Parasites were pelleted by centrifugation at 2,000 × g for 8 min at 4°C and lysed in boiling SDS-PAGE sample buffer containing 5% β-mercaptoethanol. Lysates from equivalent cell numbers were separated by SDS-PAGE and transferred to nitrocellulose membranes, which were blocked with Odyssey blocking buffer (Li-Cor Biosciences, Lincoln, NE), incubated with antibodies listed in Table S1, imaged using a Li-Cor Odyssey scanner, and analyzed using Image Studio software (Li-Cor).

qRT-PCR.

qRT-PCR was performed as described previously and calculated using the 2^−ΔΔCT method (63). Briefly, total RNA was DNase treated and converted to cDNA using random hexamers. The cDNA was added to gene-specific primers (see Table S1) and SYBR green master mix (Thermo Fisher Scientific) and then run and analyzed using an ABI 7500 Fast RT-PCR machine (Applied Biosystems).
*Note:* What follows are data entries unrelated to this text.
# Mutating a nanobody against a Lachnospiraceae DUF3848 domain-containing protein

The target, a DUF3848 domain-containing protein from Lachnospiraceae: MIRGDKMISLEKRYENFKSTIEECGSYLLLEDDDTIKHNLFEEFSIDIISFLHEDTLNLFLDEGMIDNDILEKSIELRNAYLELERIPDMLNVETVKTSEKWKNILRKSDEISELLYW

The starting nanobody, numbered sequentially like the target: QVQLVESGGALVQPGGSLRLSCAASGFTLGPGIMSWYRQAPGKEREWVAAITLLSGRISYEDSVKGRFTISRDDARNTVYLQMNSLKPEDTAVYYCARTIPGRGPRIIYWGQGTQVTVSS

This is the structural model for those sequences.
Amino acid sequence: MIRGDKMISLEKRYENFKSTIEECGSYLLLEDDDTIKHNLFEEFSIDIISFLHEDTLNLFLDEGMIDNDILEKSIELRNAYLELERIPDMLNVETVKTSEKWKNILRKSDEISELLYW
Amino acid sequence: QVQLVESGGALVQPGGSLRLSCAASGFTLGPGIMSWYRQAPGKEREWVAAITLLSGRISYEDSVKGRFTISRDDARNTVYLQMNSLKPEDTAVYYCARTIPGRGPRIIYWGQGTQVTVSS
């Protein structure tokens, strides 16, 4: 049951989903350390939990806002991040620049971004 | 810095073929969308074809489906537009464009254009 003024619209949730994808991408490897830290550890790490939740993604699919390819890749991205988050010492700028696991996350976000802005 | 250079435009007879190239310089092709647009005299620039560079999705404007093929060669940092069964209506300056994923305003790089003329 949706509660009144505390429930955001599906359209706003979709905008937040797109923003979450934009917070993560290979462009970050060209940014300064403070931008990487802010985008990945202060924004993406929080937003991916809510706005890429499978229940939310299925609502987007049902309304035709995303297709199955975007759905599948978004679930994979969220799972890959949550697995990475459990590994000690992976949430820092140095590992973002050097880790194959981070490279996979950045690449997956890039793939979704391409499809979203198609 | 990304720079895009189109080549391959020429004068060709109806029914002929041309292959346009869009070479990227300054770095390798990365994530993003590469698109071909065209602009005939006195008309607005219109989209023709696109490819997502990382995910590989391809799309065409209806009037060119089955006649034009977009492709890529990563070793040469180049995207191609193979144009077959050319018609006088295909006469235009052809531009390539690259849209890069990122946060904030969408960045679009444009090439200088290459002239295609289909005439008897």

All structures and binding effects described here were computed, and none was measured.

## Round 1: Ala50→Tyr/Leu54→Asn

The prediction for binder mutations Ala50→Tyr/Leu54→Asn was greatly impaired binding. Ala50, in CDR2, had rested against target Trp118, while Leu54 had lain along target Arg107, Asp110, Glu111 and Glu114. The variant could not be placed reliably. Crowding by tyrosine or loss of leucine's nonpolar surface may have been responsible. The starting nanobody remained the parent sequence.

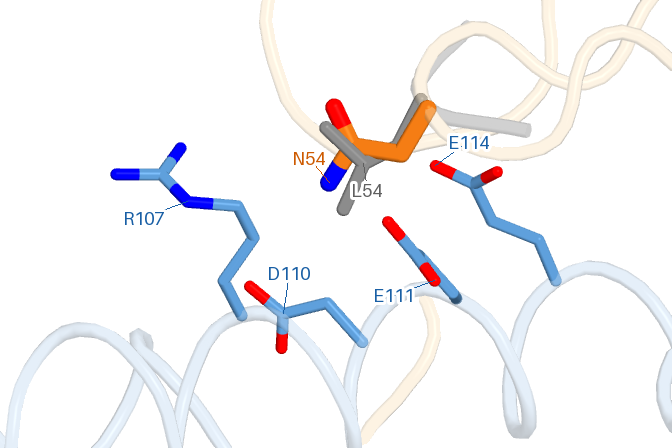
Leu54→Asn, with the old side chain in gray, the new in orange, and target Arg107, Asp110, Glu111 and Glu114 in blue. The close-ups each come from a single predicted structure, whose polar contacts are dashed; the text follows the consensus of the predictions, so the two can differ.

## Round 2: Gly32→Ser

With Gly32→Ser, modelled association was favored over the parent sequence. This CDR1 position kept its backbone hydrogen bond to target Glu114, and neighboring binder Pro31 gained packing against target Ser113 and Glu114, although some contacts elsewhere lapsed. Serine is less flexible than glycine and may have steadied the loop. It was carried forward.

[³⁵S]methionine incorporation.

Freshly harvested parasites were resuspended in completed DMEM at 37°C for 0, 4, or 8 h before cells were washed in PBS and resuspended in methionine/cysteine-free DMEM supplemented with 5% dialyzed FBS, 1 mM glutamine, 0.5 mM sodium pyruvate, and 145 μCi Express Mix [³⁵S]Met-Cys (Perkin Elmer, Massachusetts) for 1 h at 37°C (21% O₂, 5% CO₂). After washing twice with PBS, cell extracts were prepared and equivalent cell numbers (3 × 10⁶) were solubilized in Laemmli sample buffer with 2-mercaptoethanol and separated by SDS-PAGE. Radioactivity was detected in dried gels using a Typhoon Imager (GE Biosciences, Pittsburgh, PA). Each full lane was quantified densitometrically, and data were normalized to unstressed TgPHYb-replete parasites.

Translation elongation assay.

Puromycin incorporation was performed essentially as described previously (37). Freshly harvested parasites (3 × 10⁶) were resuspended in 1 ml of complete DMEM and incubated for 0 or 8 h at 37°C under an atmosphere of 21% or 0.5% O₂. Puromycin (10 μg/ml) (Sigma, St. Louis, MO) was added, and incubations continued at 21% or 0.5% O₂ at 37°C. Parasites were then pelleted, washed in ice-cold PBS, and analyzed by Western blotting using an antipuromycin antibody (Table S1). Each lane was scanned and quantified densitometrically. Puromycin incorporation was normalized to the Ponceau S stain intensity of the membranes, and translation rates were calculated from slopes of the lines generated by linear regression analysis with Prism software (GraphPad, La Jolla, CA) (36). Experiments were performed three independent times.

Statistics.

Unless otherwise noted, all experiments were repeated a minimum of three times. Data were expressed as mean ± SD and plotted, and statistical significance was determined with Prism software (GraphPad, La Jolla, CA) using appropriate assays.